Another pleasure consists in suddenly prying up a paving-stone, and taking a look at the wood-lice. Each region of Paris is celebrated for the interesting treasures which are to be found there.
  There are ear-wigs in the timber-yards of the Ursulines, there are millepeds in the Pantheon, there are tadpoles in the ditches of the Champs-de-Mars.
  As far as sayings are concerned, this child has as many of them as Talleyrand.
  He is no less cynical, but he is more honest. He is endowed with a certain indescribable, unexpected joviality; he upsets the composure of the shopkeeper with his wild laughter. He ranges boldly from high comedy to farce.
  A funeral passes by.
  Among those who accompany the dead there is a doctor.

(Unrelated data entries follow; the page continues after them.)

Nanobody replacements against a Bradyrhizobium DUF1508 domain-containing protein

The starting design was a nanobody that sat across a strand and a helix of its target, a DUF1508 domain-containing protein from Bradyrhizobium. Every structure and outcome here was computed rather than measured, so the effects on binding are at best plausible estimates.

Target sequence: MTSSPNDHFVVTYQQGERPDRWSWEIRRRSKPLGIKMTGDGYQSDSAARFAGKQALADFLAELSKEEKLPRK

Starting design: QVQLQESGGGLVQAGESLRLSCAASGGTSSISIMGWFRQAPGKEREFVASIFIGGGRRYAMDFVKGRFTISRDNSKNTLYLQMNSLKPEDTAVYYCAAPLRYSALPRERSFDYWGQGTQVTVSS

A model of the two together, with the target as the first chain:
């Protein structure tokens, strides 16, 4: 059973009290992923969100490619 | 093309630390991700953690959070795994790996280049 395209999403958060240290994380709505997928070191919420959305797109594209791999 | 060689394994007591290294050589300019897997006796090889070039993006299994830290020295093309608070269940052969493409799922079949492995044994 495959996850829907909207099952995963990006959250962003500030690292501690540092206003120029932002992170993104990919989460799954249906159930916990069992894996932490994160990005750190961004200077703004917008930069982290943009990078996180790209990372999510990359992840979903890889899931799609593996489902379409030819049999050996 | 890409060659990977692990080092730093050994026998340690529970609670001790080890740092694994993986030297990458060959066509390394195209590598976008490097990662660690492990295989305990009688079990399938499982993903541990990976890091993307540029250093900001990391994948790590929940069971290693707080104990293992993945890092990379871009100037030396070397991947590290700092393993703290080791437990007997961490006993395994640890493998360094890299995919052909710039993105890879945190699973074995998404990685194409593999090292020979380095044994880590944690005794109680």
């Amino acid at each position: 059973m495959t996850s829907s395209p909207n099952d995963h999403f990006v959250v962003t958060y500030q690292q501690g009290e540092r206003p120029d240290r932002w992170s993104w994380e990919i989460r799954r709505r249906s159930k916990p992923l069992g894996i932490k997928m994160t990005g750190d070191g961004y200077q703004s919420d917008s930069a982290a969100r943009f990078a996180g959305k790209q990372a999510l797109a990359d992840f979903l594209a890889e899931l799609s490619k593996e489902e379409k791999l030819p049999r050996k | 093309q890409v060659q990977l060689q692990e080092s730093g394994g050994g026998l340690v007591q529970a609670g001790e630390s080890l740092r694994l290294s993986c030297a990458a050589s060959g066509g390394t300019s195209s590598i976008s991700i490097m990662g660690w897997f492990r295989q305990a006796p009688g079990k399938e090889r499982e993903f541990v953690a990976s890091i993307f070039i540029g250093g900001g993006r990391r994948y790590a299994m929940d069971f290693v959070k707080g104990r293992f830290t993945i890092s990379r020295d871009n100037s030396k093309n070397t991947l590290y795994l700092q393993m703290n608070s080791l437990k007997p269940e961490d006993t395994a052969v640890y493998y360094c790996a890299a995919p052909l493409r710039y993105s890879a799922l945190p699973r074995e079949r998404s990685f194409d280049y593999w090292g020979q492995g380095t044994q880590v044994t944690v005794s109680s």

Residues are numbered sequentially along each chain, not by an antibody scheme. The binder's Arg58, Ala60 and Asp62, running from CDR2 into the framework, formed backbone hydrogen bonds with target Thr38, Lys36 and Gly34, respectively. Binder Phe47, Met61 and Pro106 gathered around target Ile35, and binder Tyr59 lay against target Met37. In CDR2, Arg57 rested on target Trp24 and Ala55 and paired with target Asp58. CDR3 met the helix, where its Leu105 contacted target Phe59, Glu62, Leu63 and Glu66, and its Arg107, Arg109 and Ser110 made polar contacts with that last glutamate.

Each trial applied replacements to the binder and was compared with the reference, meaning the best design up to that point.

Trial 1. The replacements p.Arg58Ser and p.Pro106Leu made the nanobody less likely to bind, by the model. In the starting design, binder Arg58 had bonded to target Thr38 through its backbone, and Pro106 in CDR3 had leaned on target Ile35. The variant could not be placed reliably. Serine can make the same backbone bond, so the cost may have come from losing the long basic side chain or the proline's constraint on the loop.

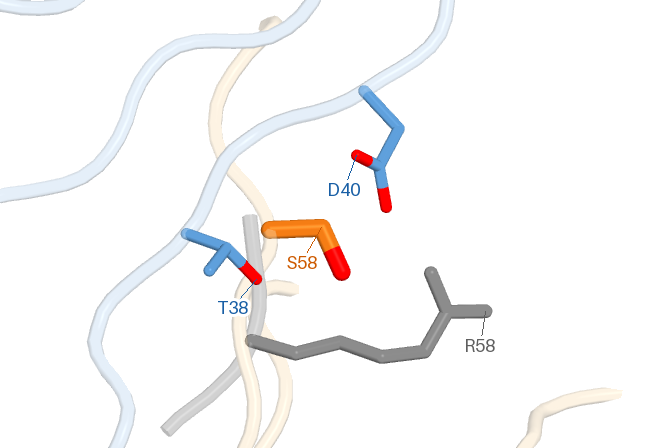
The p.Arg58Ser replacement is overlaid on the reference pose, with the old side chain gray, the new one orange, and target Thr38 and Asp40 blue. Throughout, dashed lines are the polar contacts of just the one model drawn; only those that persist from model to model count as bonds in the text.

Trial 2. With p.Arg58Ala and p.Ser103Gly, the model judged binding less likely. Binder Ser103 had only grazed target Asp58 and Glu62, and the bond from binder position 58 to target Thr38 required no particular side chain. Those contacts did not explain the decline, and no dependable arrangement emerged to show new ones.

  "Hey there!" shouts some street Arab, "how long has it been customary for doctors to carry home their own work?"
  Another is in a crowd.
  A grave man, adorned with spectacles and trinkets, turns round indignantly:
  "You good-for-nothing, you have seized my wife's waist!"--"I, sir?
  Search me!"
BOOK FIRST.--PARIS STUDIED IN ITS ATOM
CHAPTER III 
  HE IS AGREEABLE
   In the evening, thanks to a few sous, which he always finds means to procure, the homuncio enters a theatre.
  On crossing that magic threshold, he becomes transfigured; he was the street Arab, he becomes the titi.[18] Theatres are a sort of ship turned upside down with the keel in the air.
  It is in that keel that the titi huddle together.
  The titi is to the gamin what the moth is to the larva; the same being endowed with wings and soaring. It suffices for him to be there, with his radiance of happiness, with his power of enthusiasm and joy, with his hand-clapping, which resembles a clapping of wings, to confer on that narrow, dark, fetid, sordid, unhealthy, hideous, abominable keel, the name of Paradise.